Conosco Cristina Berta da tanto tempo. Perché si è sposata con Nino, il mio compagno di banco delle medie. Ci siamo sempre tenuti in contatto io e lui, a volte succede anche nelle grandi città. Quando mi ha presentato la sua nuova fidanzata siamo diventate subito amiche. Non a caso poi l’ha sposata. Lei è insegnante e insieme hanno un figlio di 6 anni, Diego. Per i casi della vita, ci siamo ritrovati di nuovo ad abitare vicino, a NoLo. Non ci vediamo da un anno, anche se dopo la fine del primo lockdown ho visto tutti e tre sfrecciare in bici sulla nuova pista in Corso Buenos Aires. Ho salutato, ma non mi hanno visto. Ho scoperto che durante quest’anno non si sono fatti mancare nulla, come dice Cristina ridendo. La sua è una storia labirintica di tamponi, quarantene e burocrazia. Un delirio che mi ha raccontato qui. Non so nemmeno bene io se ho ricostruito tutto giusto, perché mi sono persa nel suo flusso di parole ed emozioni… Eppure mentre me lo raccontava a fine gennaio ci siamo fatte diverse risate, come al solito, come se fossimo al bar sotto casa a NoLo, e non collegate via zoom. Una NoLo che si è molto unita.

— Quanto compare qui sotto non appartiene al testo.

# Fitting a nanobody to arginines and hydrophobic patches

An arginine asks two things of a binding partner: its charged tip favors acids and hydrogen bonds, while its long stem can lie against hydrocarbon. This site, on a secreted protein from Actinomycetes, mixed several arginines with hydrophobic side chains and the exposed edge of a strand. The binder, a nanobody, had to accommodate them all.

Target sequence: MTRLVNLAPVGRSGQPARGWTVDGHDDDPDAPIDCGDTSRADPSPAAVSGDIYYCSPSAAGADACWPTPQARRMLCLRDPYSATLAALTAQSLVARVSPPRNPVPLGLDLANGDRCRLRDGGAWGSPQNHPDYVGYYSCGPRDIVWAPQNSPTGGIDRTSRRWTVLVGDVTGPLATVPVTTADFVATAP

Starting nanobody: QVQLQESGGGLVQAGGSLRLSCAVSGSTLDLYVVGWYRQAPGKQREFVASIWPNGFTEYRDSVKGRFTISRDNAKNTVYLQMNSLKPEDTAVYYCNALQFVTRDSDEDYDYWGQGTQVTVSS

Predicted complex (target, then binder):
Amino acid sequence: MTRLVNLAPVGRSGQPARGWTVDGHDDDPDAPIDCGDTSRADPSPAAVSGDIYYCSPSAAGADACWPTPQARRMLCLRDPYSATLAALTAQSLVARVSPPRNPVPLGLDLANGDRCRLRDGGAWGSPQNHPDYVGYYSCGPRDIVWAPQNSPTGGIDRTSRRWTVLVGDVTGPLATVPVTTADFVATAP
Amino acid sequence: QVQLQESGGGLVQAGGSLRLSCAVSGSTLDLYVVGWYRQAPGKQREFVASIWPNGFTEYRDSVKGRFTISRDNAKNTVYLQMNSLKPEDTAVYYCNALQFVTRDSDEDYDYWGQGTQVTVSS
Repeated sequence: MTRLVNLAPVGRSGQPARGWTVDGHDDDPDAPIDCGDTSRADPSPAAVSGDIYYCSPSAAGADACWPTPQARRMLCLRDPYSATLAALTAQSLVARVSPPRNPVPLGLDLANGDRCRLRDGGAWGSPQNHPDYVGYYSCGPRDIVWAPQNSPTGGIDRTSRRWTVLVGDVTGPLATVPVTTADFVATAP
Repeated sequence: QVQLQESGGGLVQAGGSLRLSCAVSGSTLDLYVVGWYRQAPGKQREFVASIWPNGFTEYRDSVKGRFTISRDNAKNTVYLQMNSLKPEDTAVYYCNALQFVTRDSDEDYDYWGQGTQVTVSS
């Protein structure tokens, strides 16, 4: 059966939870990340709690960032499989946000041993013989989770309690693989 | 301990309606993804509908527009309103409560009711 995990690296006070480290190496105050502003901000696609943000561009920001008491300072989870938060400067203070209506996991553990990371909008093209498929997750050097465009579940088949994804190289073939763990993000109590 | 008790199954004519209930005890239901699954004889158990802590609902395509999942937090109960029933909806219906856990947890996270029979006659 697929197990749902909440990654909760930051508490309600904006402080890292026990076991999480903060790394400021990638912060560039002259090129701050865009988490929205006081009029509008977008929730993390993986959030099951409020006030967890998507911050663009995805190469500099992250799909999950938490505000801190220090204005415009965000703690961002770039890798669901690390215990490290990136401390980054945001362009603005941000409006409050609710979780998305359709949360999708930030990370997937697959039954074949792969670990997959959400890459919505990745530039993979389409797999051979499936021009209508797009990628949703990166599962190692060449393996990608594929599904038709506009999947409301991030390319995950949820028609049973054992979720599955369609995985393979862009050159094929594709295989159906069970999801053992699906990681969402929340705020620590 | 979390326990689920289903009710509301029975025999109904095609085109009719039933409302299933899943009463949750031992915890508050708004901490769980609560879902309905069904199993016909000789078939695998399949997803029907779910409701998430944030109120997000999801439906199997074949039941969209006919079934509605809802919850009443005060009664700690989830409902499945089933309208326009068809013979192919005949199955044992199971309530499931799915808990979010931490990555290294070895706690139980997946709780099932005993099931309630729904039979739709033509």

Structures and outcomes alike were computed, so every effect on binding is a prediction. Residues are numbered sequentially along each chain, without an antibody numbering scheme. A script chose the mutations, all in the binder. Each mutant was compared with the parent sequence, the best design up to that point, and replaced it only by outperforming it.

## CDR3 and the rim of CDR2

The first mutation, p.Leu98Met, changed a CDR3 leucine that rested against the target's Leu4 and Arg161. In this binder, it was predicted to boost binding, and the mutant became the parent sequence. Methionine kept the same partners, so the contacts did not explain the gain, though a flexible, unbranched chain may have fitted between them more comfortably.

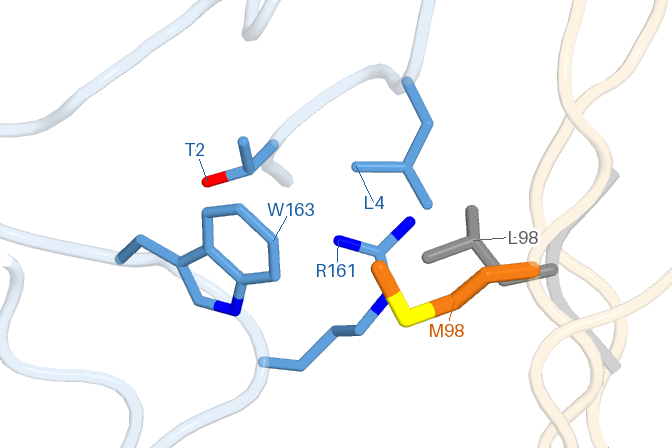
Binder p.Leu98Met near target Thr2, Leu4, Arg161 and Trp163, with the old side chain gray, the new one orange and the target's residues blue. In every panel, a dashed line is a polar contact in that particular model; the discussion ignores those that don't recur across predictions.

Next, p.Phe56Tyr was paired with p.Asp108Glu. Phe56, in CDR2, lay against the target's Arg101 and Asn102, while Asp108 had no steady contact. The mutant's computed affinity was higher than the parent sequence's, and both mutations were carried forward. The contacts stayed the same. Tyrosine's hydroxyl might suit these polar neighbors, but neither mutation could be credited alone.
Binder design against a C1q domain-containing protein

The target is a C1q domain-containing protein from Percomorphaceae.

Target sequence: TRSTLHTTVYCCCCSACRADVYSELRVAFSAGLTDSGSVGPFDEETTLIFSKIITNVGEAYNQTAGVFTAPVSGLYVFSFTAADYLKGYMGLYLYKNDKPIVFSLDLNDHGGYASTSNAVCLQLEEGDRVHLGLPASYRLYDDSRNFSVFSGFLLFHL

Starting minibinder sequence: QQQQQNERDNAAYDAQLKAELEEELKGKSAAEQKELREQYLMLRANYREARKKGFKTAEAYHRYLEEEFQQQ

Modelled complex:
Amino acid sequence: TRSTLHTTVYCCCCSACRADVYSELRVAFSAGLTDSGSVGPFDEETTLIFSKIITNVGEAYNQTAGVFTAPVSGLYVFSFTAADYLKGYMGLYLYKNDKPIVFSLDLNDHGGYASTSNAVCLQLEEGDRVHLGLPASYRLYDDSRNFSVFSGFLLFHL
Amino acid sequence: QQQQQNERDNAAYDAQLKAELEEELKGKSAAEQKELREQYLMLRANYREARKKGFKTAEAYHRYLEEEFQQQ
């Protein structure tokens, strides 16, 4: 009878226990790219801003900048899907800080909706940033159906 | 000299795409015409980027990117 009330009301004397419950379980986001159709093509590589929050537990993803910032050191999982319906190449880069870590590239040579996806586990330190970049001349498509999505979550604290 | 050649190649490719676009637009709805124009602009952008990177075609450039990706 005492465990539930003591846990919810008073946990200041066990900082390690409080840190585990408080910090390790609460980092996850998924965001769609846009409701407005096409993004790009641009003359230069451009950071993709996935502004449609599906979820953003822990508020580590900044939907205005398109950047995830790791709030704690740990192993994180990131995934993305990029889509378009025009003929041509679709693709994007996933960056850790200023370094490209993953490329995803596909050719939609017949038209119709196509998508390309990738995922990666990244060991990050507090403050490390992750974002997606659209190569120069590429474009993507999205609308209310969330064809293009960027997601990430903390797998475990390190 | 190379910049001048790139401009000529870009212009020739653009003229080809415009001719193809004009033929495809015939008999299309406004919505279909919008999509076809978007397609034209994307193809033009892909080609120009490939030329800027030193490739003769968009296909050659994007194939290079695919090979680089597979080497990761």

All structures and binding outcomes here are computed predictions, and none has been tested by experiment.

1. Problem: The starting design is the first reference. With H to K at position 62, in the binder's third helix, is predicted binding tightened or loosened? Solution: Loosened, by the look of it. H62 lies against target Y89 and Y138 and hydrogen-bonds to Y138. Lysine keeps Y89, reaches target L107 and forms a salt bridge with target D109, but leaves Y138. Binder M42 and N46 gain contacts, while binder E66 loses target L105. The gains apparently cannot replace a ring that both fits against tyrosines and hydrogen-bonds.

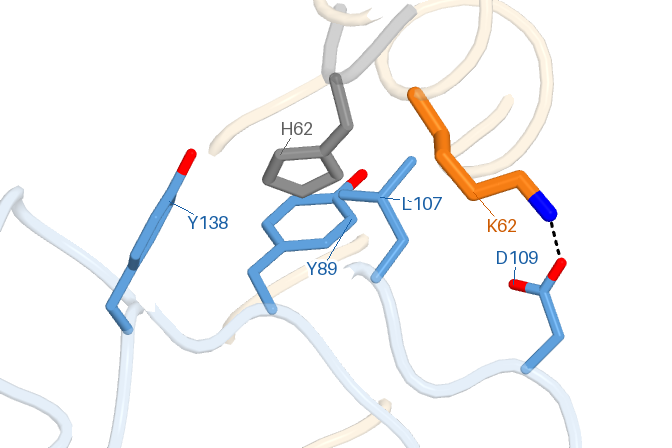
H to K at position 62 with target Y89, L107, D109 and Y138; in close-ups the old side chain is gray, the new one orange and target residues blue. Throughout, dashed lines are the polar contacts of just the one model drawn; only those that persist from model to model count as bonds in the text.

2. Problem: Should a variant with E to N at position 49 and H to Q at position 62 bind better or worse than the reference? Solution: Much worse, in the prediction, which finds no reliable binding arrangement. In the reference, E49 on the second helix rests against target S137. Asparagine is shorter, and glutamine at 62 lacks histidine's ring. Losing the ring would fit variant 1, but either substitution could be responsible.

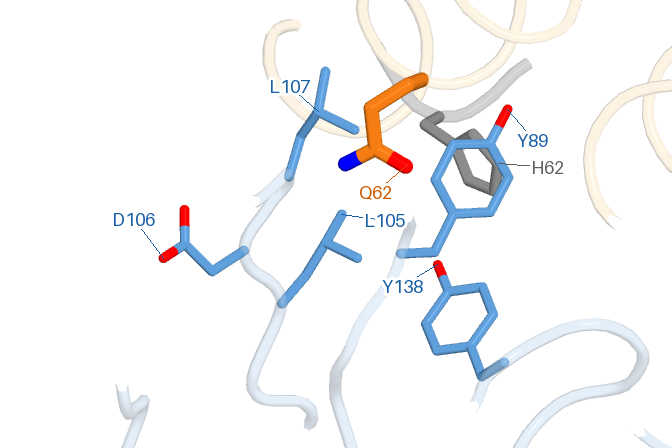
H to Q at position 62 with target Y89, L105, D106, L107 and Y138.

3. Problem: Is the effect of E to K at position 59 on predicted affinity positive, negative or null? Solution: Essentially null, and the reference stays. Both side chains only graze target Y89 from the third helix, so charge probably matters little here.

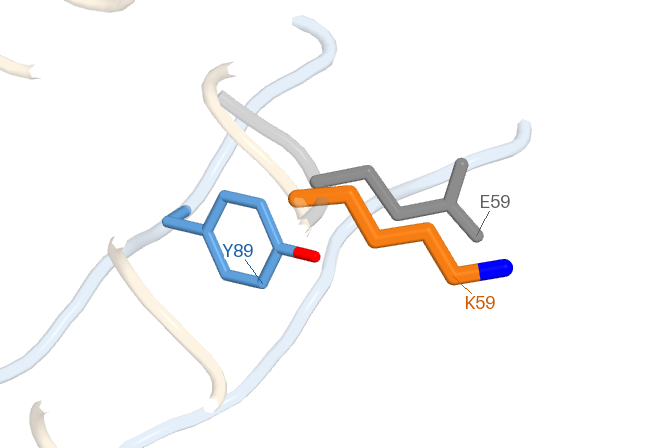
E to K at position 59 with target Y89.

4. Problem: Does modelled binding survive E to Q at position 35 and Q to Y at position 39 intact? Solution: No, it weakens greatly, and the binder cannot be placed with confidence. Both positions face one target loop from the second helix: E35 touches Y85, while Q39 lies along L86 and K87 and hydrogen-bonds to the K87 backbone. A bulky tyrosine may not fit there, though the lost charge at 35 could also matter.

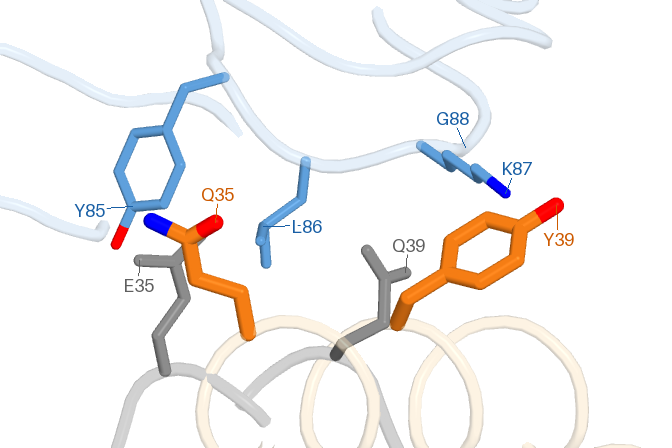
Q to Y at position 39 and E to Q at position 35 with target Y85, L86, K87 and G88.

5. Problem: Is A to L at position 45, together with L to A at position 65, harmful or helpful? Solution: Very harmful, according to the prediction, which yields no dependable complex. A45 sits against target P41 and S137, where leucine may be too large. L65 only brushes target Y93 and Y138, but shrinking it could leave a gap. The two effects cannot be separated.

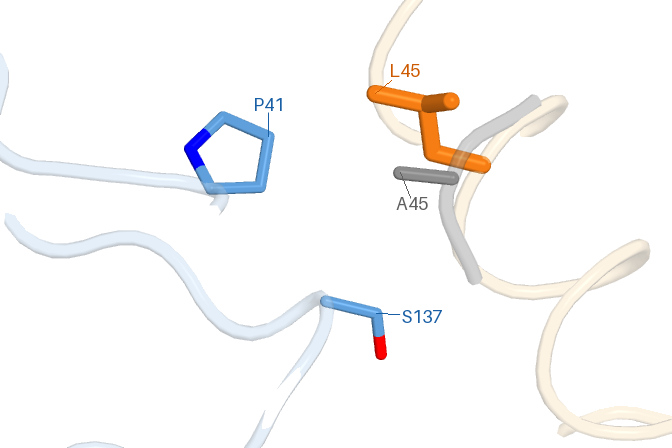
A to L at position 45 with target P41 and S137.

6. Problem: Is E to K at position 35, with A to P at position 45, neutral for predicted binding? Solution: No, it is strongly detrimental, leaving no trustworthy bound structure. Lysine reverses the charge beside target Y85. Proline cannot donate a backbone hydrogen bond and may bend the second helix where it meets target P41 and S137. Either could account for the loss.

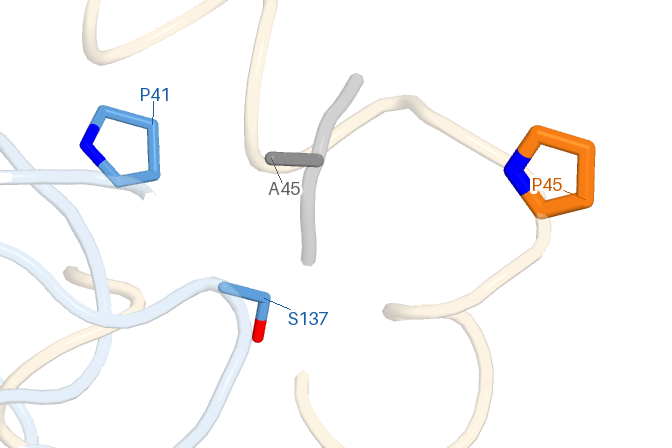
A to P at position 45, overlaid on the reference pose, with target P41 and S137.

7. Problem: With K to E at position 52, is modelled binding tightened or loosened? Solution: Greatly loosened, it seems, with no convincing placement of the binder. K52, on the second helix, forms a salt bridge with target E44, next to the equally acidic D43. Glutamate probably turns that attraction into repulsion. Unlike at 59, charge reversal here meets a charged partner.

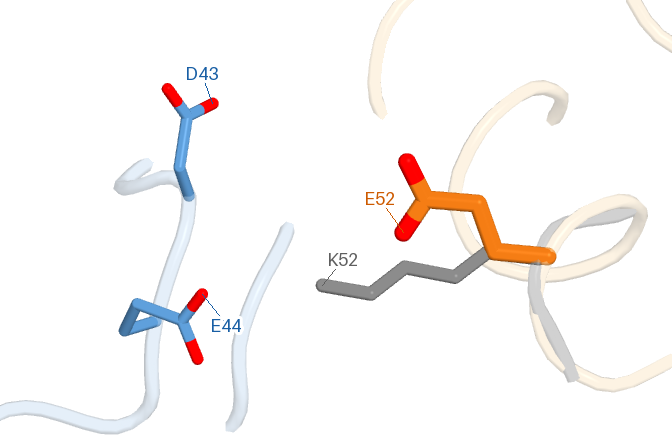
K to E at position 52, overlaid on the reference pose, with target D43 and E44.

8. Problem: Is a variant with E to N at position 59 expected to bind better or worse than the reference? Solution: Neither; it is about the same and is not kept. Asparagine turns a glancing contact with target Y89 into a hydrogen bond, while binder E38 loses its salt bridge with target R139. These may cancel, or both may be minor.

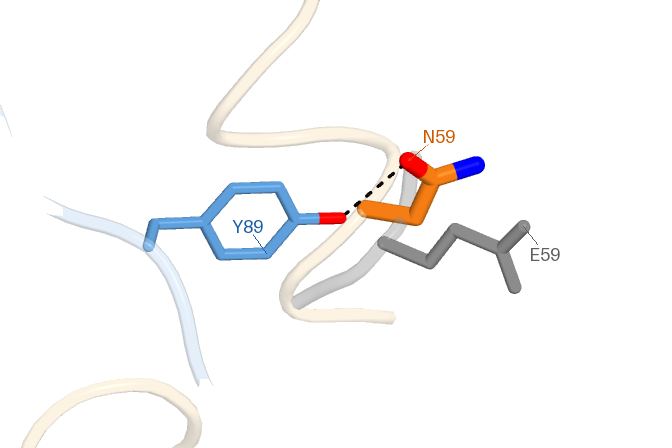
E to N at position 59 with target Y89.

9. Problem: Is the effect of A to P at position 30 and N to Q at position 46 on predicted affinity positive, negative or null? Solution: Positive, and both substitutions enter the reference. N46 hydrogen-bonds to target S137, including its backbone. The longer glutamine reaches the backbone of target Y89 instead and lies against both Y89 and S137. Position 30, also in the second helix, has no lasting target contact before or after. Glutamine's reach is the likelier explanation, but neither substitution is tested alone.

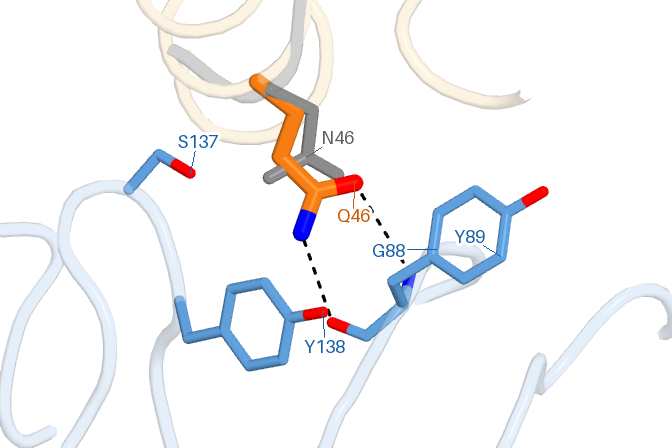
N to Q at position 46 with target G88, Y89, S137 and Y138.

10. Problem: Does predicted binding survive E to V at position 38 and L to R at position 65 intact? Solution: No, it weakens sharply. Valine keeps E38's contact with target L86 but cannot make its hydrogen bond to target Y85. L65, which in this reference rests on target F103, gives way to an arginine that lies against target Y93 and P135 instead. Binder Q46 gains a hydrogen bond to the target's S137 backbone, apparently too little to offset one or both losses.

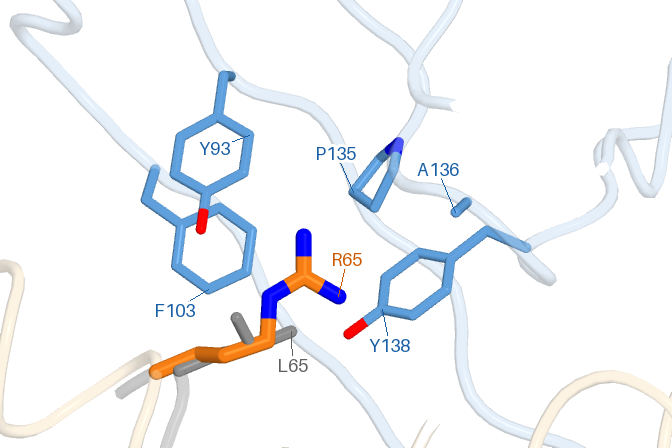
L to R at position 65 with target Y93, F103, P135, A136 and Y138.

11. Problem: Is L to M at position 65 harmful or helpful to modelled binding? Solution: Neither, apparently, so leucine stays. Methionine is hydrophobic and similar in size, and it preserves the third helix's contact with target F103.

Con la pandemia il quartiere si è unito molto. La pizzeria Rovereto sotto casa mia non ha mai fatto consegne a casa, ma è venuta anche al pianerottolo nella nostra quarantena. È stata proprio carina. Perché io ho telefonato, e ho detto: “Volevo mangiare la pizza da voi però non posso uscire perché siamo in quarantena”. “No, vabbè ma per voi lo faccio”. Loro sono cinesi, e secondo me i cinesi si sono molto uniti agli italiani in questa pandemia. Inizialmente sono stati visti loro come gli untori. Poi ci siamo ammalati anche noi, e abbiamo fatto più gruppo. È stato graduale. Forse stava già accadendo, ma quando tocca a te, ti senti più partecipe, no? Il commesso del super veniva a portarci la spesa e, nonostante noi fossimo positivi, si fermava sul pianerottolo e si sfogava. Aveva proprio voglia di chiacchierare. E considerare non più il cliente come un cliente, ma come un amico. Tutti hanno avuto tanta voglia di raccontare la propria esperienza perché mentre nel primo lockdown il covid era un po’ lontano, nel secondo ci ha toccato bene o male tutti.
Il giardino “segreto”
Abbiamo la fortuna di avere il giardino condominiale. Quindi Diego andava giù a giocare in lockdown. Questo è un condominio di anziani e non hanno tanto piacere che i bambini giochino in cortile, ma nella pandemia è diventato il cortile di tutti. Quindi ce lo siamo divisi a orari. Soprattutto gli anziani erano quelli che lo usavano di più, perché si sono riscoperti a giocare e fare sport. C’erano i ragazzi che facevano pesi. Palestra (ride). C’erano tutti gli sport. Poi c’era una famiglia che si è comprata la rete proprio da pallavolo da mettere nei box. Ci sono tre anziani nel mio palazzo che fanno tai chi, e loro si ritrovavano a fare allenamenti. Una faceva yoga. E una coppia di anziani, lei era una campionessa di tiro con l’arco, facevano lezione e si erano costruiti proprio il bersaglio. Noi abbiamo fatto un cestello con la carrucola per portarci giù le cose. E una volta abbiamo fatto un pic nic.
Piccolo paese
Mi sembra bello avere tutti gli amici di quartiere, soprattutto lo vedo con Diego che sta crescendo con tutti i compagni di classe. Facciamo molta vita da quartiere, adesso ci sono tutte le piazzettine colorate per la gioia di chi guida (ride). Quello è un altro tasto… ma io da sempre avendo paura di usare la macchina, mi sposto tanto in bici. Certo la nuova pista ciclabile è in parte pericolosa perché all’attraversamento di Loreto fai una X con le macchine. E nei pezzi dove passi con le macchine parcheggiate a pettine, rischi che non ti vedano… Adesso fa tristezza vedere tutto chiuso. Vedi lo smarrimento del negoziante, che alcune cose le può vendere e altre no, non si sa perché. O prima anche il parrucchiere, che magari è anche estetista, ma che a volte poteva farti le sopracciglia e a volte no. Non riesci proprio ad abituarti.